09/05/2017 15:21 | Lien permanent | Commentaires (0)

Ne nous soumets pas à la tentation…

Dans ma paume, la tête d’ail frais semblait sourire de toutes ses gousses rosées en forme de lune. A la regarder, je voyais bien qu’elle mourrait d’envie de se retrouver en cuisson douce dans la chaleur d’un four, auprès de son copain, l’agneau en gigot. Avec toute cette nature qui explose, je leur aurais bien ajouté une garniture printanière, des pois mange-tout par exemple. Et des fraises «ma région» en dessert, non? Eh bien, non! Naïve que je suis… Une fois mon panier rempli à la fois de bonnes choses et de bonne conscience saisonnière, mon œil est par inadvertance tombé sur une étiquette de provenance et j’ai été bonne à me refaire tous les rayons à l’envers, pour déposer mes légumes à leur place initiale. L’ail avait poussé en Egypte, les pois mange-tout au Kenya et Guatemala, tandis que la botte de ciboulette – la même que celle qui verdit devant ma fenêtre – avait dû être assemblée brin par brin, puisqu’elle provenait à la fois d’Italie, du Maroc et d’Afrique du Sud. Quant aux fraises locales, elles s’étaient prélassées sous serre. Notez qu’avec la froidure de ces derniers jours, j’aurais pu m’en douter. Mais j’avais envie d’y croire… Pfff!
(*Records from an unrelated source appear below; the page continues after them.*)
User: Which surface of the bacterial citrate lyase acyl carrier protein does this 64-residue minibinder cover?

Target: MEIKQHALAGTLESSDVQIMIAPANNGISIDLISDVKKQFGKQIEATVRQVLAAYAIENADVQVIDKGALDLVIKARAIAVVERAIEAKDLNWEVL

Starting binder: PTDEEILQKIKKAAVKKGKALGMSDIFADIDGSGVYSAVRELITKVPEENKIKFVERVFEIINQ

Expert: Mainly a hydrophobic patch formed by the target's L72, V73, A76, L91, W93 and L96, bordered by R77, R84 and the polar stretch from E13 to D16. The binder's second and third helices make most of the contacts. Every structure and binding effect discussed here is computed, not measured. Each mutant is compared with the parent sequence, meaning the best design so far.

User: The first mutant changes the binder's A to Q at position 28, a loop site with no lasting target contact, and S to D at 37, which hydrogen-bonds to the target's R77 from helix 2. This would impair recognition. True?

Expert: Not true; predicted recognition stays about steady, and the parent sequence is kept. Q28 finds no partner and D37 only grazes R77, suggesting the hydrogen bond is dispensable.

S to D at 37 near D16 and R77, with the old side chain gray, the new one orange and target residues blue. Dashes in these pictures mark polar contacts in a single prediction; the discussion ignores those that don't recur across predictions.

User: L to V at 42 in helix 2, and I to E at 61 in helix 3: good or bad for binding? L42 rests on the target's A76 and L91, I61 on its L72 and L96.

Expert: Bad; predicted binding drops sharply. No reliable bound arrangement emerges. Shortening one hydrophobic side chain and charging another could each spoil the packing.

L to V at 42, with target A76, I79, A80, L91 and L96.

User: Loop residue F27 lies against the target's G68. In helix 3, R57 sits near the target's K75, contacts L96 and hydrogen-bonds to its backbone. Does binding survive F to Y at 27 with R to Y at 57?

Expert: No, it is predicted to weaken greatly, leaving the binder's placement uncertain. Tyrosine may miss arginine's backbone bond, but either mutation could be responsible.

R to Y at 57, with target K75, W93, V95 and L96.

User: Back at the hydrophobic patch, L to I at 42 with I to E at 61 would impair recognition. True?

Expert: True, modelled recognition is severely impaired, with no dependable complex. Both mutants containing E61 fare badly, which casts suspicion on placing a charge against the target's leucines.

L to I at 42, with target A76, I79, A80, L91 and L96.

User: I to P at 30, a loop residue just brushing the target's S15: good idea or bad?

Je suis ressortie du supermarché une solide demi-heure plus tard que d’habitude, déterminée à acquérir une loupe pour accélérer le décodage des petites lettres en bas des étiquettes. Tout juste si ce n’est pas écrit en cyrillique… J’ai changé de menu: asperges valaisannes (j’ai l’impression d’en manger jusqu’au petit-déjeuner, ces temps…), endives comme durant les trois mois qui viennent de s’écouler, tarte aux pommes et – fête - du piment des montagnes bien rouge, qui s’appelle Chili, mais pousse étrangement en Suisse. Bienvenue au nouvel arrivé. Bref: tout cela pour dire que la quête de la saisonnalité est une opération totalement contre intuitive.
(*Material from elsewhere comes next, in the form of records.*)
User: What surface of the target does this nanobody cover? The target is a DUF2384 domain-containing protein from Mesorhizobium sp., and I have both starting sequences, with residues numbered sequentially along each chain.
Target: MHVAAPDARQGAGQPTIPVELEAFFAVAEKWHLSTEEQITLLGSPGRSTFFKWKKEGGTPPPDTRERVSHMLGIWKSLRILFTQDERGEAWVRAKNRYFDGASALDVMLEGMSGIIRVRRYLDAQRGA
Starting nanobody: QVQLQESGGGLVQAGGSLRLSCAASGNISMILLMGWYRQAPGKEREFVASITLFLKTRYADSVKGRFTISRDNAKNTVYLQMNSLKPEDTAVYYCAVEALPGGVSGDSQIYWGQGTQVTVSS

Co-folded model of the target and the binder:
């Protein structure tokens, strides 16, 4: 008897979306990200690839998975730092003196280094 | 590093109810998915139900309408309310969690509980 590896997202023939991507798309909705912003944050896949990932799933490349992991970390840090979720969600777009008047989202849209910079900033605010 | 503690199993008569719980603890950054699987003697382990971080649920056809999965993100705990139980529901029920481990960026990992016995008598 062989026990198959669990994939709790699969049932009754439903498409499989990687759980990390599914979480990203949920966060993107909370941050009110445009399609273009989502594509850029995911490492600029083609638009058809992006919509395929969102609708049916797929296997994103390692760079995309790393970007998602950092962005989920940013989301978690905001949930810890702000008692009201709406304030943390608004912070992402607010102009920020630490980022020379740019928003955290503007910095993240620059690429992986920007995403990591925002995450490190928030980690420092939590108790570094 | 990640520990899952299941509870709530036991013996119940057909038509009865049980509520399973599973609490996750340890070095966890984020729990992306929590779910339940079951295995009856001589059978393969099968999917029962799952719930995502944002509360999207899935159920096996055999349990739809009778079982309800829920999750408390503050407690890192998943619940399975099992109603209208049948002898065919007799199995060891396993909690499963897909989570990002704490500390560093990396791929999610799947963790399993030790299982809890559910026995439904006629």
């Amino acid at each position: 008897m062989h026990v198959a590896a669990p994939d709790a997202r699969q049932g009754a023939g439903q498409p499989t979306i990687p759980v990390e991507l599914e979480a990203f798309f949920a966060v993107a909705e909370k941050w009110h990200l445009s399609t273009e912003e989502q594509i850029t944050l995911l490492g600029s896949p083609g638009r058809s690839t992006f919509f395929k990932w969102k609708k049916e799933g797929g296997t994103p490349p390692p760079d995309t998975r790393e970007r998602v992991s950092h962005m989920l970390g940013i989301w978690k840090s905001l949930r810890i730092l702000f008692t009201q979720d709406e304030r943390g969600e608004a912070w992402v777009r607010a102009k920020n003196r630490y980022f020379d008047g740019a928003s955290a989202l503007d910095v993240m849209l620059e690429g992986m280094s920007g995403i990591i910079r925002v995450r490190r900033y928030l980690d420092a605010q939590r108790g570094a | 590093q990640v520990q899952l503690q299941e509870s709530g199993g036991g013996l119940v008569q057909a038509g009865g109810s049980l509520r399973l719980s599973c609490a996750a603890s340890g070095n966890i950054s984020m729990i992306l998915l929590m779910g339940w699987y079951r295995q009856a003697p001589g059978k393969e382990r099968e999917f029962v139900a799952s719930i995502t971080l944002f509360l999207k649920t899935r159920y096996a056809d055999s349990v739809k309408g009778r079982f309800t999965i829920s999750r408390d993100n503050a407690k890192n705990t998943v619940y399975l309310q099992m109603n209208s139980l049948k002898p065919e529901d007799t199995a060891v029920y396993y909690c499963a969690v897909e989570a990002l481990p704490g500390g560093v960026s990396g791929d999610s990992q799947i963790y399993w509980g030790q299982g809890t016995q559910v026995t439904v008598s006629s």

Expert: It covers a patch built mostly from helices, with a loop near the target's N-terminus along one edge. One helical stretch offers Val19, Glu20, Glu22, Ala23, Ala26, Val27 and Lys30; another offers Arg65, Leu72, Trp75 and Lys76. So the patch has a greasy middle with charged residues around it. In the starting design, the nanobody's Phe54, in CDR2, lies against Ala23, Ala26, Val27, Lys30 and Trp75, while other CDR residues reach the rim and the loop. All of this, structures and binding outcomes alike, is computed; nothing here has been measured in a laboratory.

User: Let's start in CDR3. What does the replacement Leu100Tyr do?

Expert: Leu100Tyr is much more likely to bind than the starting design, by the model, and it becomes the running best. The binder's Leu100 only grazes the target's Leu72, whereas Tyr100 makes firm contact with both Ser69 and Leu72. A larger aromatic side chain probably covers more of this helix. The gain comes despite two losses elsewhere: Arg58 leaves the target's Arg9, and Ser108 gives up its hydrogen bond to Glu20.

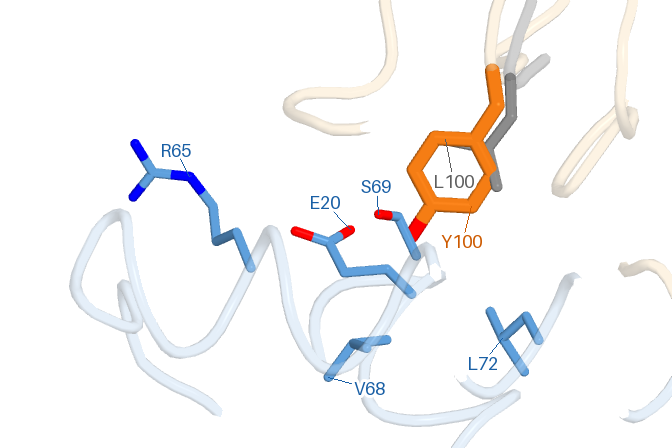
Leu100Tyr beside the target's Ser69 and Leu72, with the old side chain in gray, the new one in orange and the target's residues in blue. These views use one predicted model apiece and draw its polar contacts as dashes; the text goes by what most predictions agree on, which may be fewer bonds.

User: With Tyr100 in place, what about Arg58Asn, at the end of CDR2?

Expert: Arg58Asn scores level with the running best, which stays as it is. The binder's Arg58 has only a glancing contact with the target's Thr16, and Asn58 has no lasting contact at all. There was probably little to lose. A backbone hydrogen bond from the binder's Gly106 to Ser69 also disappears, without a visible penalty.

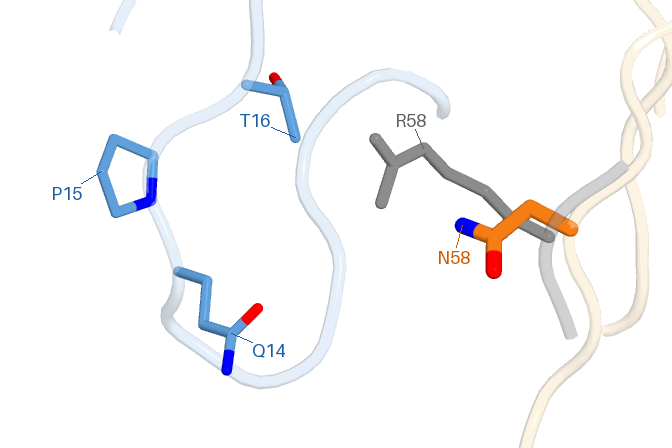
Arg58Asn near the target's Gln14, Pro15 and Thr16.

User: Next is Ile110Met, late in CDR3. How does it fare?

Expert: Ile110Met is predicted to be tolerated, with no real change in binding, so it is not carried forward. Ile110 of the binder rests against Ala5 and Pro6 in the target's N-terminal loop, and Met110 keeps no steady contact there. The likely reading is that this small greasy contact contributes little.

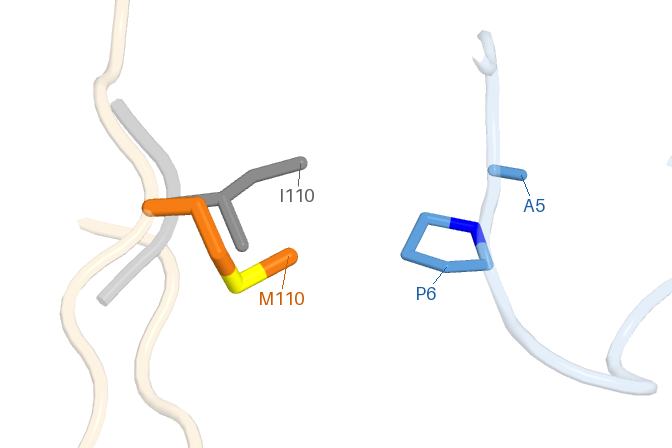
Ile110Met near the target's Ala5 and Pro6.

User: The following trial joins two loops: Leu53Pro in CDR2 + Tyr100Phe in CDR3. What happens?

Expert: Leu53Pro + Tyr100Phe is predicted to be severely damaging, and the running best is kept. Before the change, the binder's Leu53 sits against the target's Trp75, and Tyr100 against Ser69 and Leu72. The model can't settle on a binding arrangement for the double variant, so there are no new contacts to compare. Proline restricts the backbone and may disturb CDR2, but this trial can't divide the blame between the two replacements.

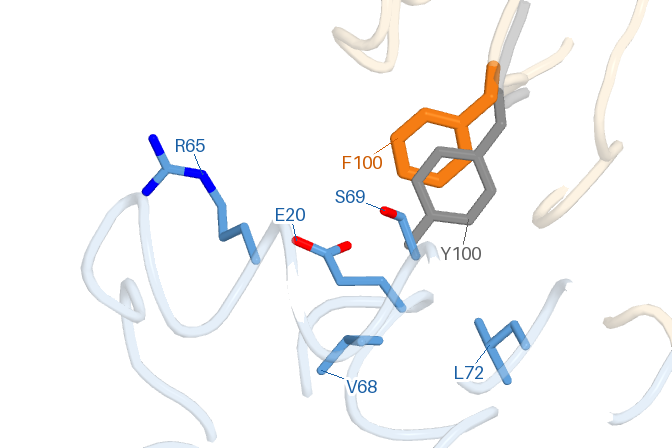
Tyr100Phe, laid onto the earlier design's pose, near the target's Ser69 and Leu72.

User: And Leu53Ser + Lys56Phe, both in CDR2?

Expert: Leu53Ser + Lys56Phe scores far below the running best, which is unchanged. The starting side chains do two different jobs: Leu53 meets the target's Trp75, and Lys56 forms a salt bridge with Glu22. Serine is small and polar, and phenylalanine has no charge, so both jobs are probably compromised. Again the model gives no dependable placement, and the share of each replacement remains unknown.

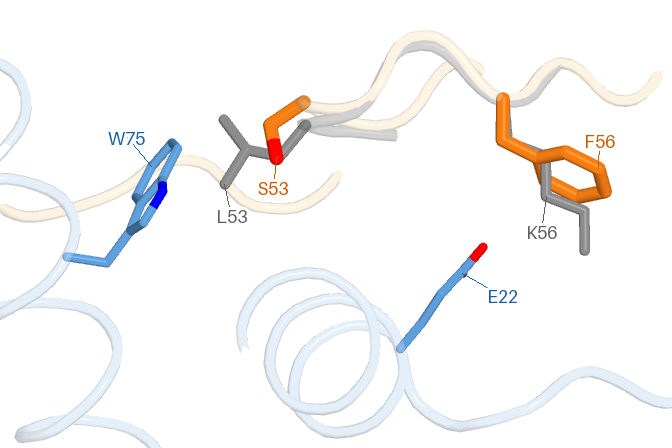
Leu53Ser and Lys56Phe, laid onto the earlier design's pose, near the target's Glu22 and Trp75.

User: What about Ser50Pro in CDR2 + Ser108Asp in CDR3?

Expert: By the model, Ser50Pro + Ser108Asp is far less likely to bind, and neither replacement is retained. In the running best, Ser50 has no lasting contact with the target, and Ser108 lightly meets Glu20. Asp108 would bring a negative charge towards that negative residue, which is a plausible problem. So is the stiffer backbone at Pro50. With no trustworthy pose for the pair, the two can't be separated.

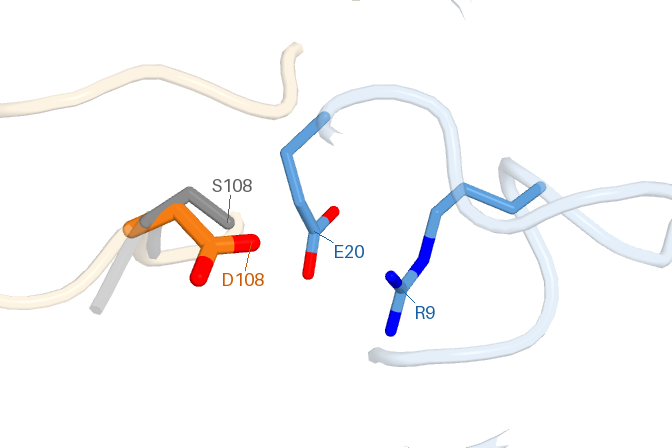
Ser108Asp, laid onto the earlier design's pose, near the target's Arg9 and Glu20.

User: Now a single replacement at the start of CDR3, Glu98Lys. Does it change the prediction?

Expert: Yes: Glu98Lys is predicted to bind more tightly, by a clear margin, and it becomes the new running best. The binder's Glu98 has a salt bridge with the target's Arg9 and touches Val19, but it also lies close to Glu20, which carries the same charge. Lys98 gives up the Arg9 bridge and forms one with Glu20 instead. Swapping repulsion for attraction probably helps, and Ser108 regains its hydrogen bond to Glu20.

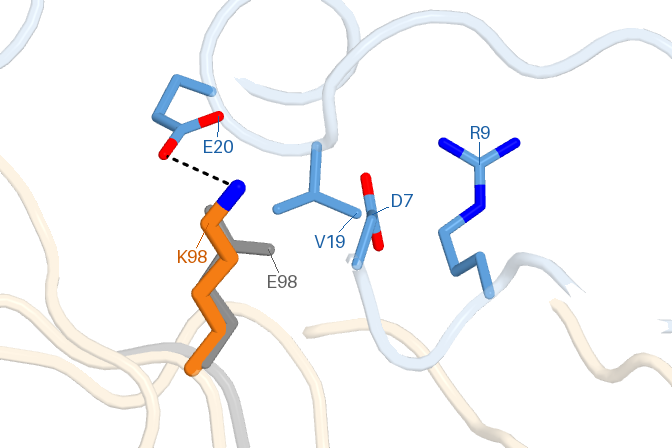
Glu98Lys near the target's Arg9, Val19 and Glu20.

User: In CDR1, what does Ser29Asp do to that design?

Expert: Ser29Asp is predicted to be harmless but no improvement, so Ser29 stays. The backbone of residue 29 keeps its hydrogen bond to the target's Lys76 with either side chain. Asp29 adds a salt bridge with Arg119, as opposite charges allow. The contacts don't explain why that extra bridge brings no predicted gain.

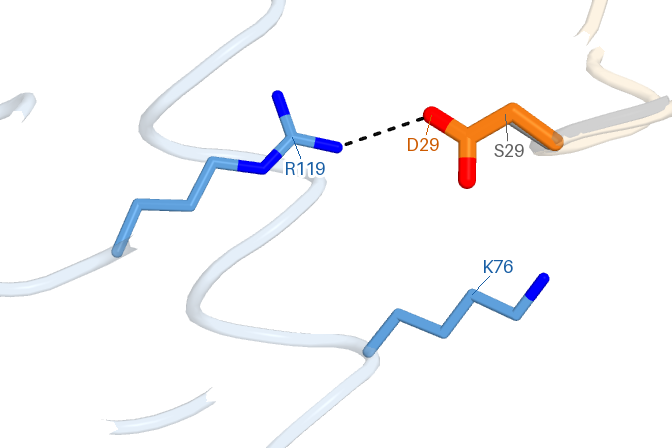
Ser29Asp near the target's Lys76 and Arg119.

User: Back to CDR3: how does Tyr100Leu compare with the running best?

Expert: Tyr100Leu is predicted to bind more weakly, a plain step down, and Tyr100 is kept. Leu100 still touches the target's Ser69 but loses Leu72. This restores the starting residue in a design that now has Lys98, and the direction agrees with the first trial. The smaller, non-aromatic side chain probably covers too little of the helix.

Or il m’incombe la délicate tâche de régulièrement nourrir une tribu engagée en faveur du locavorisme et ces pointilleux digèrent mal quand les aliments viennent d’ailleurs (on voit que ce ne sont pas eux qui font les courses). L’un d’eux se passionne à fond, ces temps, pour les fermes verticales, qu’il voit déjà plantées au sein des villes pour éviter les transports et alimentées d’énergie solaire. Je dois dire que ça me fait rêver aussi: j’ai hâte d’aller acheter ma banane du jour au coin de la rue, mûrie au climat africain du 23étage…

Messieurs les ingénieurs, bougez-vous! Et en attendant ô vous, géants de la distribution suisse, ce serait vraiment sympa de nous faire des succursales (même petites…) garanties climatiquement responsables, où nous pourrions faire les courses comme d’habitude: en courant, huit minutes avant la fermeture, et en jetant dans le caddie, à la volée et sans états d’âme, tout ce qui fait envie. Ne nous soumettez pas à la tentation et délivrez-nous du temps perdu.